= The Potato Elf =

Short story by Vladimir Nabokov

"The Potato Elf" is a short story written in Russian by Vladimir Nabokov in Berlin where it was first published in the émigré daily Rul in 1929 and then included in the 1929 collection Vozvrashchenie Chorba ("The Return of Chorb"). It was initially translated into English by Serge Bertensen and Irene Kosinska for publication in Esquire in 1939, and reprinted in A Single Voice (Collier, London, 1969). Nabokov then retranslated the story and included it in A Russian Beauty and Other Stories in 1973.

== Plot summary ==
The Potato Elf, whose real name is Fred Dobson, is a dwarf who works in the circus where people laugh at him. After a tour through the continent, he returned to England. He gets beaten up when he tries to kiss a ballerina. Shock, the conjuror, takes him home so that he and his wife, Nora, can nurture him back to health. Nora and Fred have a one-night affair – Nora to get back at her husband who always does tricks, but Fred is in love. He quits the circus, plans to go to the north of England, and expects Nora to follow him. He tries to tell this to the conjuror who does not seem to listen.
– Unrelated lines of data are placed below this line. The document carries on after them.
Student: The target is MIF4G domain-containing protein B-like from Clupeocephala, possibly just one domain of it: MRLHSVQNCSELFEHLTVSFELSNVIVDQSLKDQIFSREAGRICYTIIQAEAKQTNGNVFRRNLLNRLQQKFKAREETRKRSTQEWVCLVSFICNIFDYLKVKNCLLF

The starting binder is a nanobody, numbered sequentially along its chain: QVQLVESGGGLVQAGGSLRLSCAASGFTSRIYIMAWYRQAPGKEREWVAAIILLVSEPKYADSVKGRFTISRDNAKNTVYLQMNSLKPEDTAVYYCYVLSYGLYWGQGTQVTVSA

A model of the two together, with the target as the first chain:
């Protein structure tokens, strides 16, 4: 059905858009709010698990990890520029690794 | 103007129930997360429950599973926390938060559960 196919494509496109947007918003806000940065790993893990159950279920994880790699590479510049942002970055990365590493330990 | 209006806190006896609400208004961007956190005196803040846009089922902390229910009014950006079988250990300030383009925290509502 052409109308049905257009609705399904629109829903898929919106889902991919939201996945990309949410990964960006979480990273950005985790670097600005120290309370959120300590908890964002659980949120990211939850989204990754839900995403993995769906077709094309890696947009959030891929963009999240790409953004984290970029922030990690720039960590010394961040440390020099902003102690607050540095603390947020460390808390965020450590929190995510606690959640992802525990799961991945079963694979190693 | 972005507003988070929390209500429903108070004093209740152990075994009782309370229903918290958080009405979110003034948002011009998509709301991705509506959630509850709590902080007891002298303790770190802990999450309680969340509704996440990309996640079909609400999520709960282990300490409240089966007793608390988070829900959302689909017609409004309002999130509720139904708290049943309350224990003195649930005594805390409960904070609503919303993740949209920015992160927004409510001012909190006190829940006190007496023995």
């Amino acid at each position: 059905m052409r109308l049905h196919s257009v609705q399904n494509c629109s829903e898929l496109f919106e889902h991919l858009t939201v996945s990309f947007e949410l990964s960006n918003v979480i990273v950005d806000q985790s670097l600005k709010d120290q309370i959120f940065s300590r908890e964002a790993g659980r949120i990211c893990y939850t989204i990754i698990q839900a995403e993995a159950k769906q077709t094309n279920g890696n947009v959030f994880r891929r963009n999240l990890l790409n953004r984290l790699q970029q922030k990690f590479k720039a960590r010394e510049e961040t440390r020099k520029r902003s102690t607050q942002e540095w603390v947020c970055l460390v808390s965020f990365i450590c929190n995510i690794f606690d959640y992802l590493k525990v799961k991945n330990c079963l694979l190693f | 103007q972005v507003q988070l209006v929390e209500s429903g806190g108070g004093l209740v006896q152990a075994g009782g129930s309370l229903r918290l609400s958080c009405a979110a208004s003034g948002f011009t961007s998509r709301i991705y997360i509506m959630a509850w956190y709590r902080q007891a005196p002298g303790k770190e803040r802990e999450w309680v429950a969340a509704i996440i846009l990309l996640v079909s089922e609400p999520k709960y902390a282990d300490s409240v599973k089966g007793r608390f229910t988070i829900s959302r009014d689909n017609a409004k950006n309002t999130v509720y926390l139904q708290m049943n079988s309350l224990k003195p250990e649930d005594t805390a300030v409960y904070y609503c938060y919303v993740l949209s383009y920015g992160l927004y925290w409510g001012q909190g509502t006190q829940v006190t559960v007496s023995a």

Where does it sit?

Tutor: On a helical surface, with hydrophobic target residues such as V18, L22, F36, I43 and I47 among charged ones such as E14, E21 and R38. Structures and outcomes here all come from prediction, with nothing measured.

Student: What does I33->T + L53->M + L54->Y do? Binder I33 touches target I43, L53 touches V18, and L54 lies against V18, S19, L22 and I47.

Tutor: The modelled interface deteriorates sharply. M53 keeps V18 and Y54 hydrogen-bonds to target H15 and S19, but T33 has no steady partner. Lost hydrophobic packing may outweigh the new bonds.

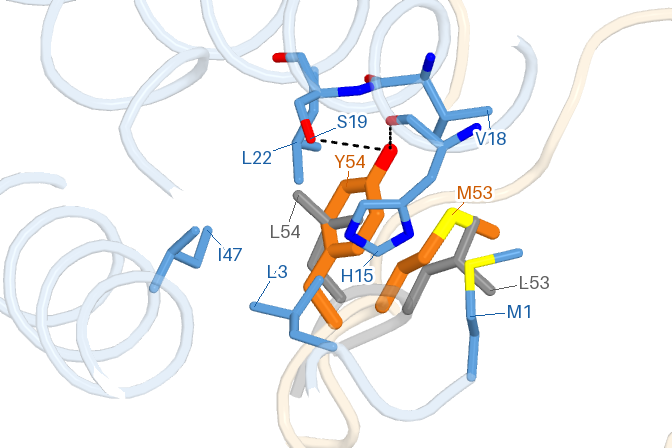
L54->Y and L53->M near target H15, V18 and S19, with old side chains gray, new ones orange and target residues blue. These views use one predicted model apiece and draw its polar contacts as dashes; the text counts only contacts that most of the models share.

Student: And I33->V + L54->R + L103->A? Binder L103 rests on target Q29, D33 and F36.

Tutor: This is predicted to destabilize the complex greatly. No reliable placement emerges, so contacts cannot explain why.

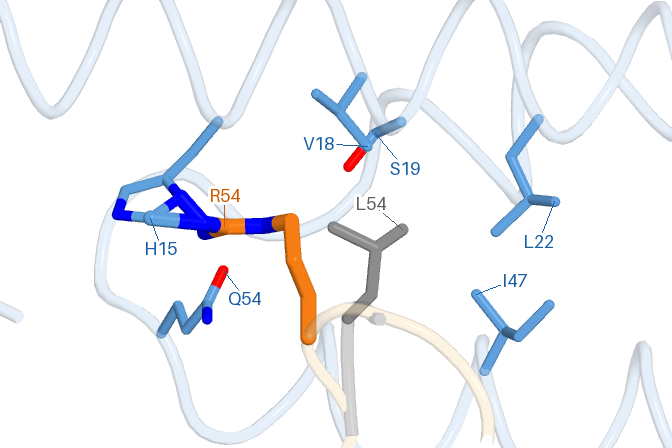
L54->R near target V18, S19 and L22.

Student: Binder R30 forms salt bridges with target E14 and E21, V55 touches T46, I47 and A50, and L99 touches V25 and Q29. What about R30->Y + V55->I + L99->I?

But in the evening, Shock pretends to have poisoned himself because of his wife's unfaithfulness, and Nora, in despair, realizes that she loves him. Fred moves to Drowse and receives Nora's letter: she will not come and will be going with her husband to America.

Fred retreats from life and lives like a recluse. Eight years later Nora visits him and announces that she has a son from him. Fred wants to see him but Nora leaves abruptly. He runs after her, excited to have a son, happy, and collapses at her feet. As people realize he is dead, Nora denies him: "I don't know anything. My son died a few days ago."

==Comments==
The story evolved out of Nabokov's film script The Love of a Dwarf and he later commented on the "cinematic slant" of the narrative. Nabokov indicated that he wrote the story in 1929, although some argue that it was written in 1924. It is one of the earlier short stories written by Nabokov and takes place in England, in contrast to his usual Berlin settings of stories at that time. He was unhappy about the initial English translation and found it "full of mistakes and omissions". It was, nevertheless, the first appearance of one of his works in English. He considered his retranslation a "personal victory that seldom falls to a betrayed author's lot".